Rios argued that the law may lead to harassment of all people who look Latino.
"We have strong concerns that everyone then becomes a suspect if they don't meet the criteria of who should belong in this country," Rios said.
The emotion of the issue was evident as some people driving past the demonstrations downtown honked their horns in support.
Others rolled down their windows and shouted "No amnesty!" During the demonstration one counter-protester yelled "If you're not here legally, go home."
Former U.S. Attorney Pete Nunez welcomed the bill and said it will help the immigration officer deal with the estimated 450,000 illegal immigrants in the state.
"By Arizona adding their resources to this effort, it will help the federal government enforce immigration law and it's a good thing," said Nunez.

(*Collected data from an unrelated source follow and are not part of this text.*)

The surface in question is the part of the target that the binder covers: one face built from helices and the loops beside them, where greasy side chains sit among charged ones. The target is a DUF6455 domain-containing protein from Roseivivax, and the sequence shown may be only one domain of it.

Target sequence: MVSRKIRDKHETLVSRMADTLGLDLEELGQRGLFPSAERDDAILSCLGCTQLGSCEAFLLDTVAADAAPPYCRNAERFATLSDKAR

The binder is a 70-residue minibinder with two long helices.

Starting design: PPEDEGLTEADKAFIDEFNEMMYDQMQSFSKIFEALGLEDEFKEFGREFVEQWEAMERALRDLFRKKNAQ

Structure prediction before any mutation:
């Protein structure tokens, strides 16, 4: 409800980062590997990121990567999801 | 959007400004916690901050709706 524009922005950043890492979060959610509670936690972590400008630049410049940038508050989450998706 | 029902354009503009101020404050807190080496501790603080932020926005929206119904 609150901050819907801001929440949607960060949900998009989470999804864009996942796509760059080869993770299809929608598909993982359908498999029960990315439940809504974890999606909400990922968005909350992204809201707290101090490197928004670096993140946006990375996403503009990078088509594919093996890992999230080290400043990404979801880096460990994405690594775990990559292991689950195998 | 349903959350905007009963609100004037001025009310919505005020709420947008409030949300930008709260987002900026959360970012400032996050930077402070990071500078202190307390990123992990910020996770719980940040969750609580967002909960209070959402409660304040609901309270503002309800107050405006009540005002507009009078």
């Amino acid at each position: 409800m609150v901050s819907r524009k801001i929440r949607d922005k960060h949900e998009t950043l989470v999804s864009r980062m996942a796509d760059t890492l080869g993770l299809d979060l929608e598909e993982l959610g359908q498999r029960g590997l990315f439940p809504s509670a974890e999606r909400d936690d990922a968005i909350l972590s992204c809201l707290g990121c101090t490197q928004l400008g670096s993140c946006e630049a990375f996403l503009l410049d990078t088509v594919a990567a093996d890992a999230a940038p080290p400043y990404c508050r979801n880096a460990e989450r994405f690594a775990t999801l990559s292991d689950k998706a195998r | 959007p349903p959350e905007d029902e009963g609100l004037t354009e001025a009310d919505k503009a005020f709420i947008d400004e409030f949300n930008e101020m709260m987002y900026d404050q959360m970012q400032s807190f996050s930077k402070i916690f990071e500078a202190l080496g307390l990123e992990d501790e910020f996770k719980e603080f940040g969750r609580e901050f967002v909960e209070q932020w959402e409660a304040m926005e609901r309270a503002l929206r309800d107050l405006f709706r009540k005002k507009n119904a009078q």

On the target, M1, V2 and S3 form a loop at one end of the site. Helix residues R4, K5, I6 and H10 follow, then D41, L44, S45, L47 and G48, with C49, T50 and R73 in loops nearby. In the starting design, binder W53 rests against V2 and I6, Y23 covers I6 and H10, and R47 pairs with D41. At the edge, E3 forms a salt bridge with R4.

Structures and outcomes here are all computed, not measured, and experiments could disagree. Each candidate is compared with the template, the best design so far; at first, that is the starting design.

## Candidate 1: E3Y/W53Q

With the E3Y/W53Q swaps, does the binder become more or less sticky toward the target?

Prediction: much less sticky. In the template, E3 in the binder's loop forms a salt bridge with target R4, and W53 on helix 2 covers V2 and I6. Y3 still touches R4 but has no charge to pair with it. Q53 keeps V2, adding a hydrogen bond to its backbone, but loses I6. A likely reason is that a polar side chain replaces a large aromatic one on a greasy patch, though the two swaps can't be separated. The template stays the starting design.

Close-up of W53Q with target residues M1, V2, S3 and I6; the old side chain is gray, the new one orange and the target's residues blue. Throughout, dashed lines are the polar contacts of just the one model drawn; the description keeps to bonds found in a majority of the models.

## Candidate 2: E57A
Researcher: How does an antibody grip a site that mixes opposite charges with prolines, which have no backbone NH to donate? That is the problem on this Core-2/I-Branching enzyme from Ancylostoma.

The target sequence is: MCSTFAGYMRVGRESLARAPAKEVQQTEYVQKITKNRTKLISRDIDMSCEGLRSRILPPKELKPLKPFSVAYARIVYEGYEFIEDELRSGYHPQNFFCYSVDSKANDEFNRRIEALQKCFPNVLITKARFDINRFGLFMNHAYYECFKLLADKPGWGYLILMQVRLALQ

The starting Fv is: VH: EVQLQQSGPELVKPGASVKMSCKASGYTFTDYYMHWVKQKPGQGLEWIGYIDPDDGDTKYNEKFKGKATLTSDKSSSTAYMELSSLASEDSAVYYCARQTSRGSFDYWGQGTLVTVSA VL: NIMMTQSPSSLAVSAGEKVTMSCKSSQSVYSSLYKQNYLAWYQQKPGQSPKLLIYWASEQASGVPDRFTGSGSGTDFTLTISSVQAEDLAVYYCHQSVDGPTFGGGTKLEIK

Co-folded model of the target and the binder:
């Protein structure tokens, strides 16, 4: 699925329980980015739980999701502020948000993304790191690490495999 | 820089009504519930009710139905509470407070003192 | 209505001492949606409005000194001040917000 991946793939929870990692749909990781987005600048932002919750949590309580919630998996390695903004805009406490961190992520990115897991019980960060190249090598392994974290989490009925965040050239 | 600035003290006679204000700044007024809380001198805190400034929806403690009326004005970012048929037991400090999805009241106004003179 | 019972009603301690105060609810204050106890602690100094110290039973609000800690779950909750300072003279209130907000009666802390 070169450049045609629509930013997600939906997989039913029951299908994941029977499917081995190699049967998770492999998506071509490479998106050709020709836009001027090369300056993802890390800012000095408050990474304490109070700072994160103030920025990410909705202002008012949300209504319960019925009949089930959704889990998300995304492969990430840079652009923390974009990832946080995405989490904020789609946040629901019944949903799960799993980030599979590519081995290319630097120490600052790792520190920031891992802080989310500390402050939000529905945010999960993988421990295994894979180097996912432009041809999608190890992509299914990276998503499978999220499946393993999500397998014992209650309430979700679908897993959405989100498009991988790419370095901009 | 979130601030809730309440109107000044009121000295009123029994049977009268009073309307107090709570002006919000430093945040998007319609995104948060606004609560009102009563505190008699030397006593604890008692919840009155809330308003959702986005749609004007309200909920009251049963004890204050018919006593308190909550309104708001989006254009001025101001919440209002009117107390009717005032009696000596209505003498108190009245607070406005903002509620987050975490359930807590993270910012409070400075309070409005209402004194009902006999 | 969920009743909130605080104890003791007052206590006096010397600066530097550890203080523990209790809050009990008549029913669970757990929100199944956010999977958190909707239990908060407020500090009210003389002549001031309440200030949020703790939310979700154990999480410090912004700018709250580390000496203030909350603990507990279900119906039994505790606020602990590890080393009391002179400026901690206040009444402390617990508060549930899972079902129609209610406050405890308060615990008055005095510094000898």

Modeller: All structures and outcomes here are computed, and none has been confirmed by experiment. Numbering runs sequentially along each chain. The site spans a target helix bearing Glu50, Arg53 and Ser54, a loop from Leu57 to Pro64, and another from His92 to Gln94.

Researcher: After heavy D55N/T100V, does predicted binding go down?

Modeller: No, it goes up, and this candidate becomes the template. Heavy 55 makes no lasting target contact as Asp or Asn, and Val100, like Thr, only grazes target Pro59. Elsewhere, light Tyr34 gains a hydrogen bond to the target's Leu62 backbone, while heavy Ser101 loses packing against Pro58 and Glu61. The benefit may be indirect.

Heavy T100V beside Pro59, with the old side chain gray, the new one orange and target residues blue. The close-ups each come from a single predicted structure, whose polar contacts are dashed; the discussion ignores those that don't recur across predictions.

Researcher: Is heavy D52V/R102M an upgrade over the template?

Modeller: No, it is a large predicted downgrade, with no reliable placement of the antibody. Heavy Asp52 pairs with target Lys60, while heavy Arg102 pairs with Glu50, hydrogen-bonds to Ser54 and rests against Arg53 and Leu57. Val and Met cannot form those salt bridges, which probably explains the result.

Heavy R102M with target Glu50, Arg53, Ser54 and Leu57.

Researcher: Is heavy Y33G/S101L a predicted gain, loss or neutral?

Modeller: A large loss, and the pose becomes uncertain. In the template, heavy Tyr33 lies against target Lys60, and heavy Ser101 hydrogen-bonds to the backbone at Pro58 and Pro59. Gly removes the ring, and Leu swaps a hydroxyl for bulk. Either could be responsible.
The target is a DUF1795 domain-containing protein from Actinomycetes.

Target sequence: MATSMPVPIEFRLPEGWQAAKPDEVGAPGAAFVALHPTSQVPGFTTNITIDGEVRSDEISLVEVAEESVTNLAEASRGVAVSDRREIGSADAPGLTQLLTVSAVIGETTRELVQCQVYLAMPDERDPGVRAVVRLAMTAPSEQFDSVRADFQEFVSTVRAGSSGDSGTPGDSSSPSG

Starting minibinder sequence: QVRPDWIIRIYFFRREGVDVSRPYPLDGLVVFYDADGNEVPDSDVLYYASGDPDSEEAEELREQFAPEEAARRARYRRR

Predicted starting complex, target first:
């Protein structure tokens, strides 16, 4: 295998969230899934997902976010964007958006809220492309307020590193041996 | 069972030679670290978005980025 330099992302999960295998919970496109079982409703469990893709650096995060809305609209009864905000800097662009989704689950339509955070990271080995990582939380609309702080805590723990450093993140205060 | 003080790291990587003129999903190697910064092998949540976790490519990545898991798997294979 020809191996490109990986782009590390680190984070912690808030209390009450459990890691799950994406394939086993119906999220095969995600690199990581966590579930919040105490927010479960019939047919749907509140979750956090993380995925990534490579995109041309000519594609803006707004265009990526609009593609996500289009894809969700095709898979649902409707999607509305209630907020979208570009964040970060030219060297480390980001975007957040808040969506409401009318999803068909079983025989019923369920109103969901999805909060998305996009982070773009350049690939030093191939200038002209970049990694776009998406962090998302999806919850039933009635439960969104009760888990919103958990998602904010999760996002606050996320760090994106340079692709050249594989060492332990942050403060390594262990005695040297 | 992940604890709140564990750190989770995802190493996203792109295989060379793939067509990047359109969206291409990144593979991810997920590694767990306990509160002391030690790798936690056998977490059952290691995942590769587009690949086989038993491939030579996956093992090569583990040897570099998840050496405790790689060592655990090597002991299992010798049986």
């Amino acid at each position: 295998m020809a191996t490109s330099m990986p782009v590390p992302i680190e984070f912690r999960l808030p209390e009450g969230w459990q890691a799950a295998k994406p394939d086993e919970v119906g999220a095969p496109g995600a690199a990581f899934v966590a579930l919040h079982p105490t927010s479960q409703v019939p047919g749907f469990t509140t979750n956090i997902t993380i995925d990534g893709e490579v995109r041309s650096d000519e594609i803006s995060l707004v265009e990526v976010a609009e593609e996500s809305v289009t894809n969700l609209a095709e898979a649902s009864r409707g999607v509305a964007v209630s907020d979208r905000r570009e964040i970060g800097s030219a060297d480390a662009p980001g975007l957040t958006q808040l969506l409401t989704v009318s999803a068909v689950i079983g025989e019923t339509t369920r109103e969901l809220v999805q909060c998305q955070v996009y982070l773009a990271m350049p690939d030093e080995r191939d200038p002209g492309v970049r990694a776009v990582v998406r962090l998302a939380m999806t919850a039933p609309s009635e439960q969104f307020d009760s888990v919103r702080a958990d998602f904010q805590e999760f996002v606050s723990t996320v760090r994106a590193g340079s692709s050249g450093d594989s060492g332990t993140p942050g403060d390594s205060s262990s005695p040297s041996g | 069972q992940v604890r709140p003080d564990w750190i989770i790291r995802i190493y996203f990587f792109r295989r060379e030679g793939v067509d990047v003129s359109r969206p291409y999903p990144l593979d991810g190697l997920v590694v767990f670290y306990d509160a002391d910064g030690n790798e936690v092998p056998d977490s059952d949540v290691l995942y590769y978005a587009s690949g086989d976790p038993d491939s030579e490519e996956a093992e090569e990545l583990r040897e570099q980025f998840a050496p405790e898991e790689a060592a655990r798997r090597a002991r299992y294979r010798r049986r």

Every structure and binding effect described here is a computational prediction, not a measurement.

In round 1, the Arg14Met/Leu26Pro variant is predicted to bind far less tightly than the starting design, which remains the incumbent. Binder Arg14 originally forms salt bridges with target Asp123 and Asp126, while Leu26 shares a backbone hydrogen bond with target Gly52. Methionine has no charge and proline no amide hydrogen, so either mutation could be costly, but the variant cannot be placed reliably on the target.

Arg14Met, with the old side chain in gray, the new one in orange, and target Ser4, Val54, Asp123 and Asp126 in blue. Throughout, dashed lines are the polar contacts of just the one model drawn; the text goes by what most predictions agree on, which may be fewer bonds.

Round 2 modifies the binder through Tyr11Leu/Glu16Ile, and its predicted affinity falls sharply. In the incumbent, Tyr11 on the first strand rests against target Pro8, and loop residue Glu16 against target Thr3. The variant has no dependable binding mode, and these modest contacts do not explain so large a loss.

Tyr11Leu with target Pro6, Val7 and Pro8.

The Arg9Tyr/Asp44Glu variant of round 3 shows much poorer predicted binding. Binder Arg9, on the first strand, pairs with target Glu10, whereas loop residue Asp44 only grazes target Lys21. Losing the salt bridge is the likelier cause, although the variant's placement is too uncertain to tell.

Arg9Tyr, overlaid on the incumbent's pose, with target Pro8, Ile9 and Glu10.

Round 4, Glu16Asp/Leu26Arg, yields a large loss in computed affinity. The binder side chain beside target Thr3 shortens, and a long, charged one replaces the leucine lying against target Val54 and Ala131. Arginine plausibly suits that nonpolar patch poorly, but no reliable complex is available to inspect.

He believes that police won't waste their time stopping people on the street randomly. "If they suspect a person is here illegally, or they stop them in the context of another offense and they discover that the person is there illegally, they can arrest them based upon that status," Nunez said.
The new law could prove costly. San Francisco city leaders called for a boycott of Arizona-based businesses. City Attorney Dennis Herrera will start determining which contracts between the city and the county of San Francisco could be severed without penalty. It's unclear how many businesses that will affect.
Also, the American Immigration Lawyers Association has canceled a meeting scheduled for later this year in Scottsdale.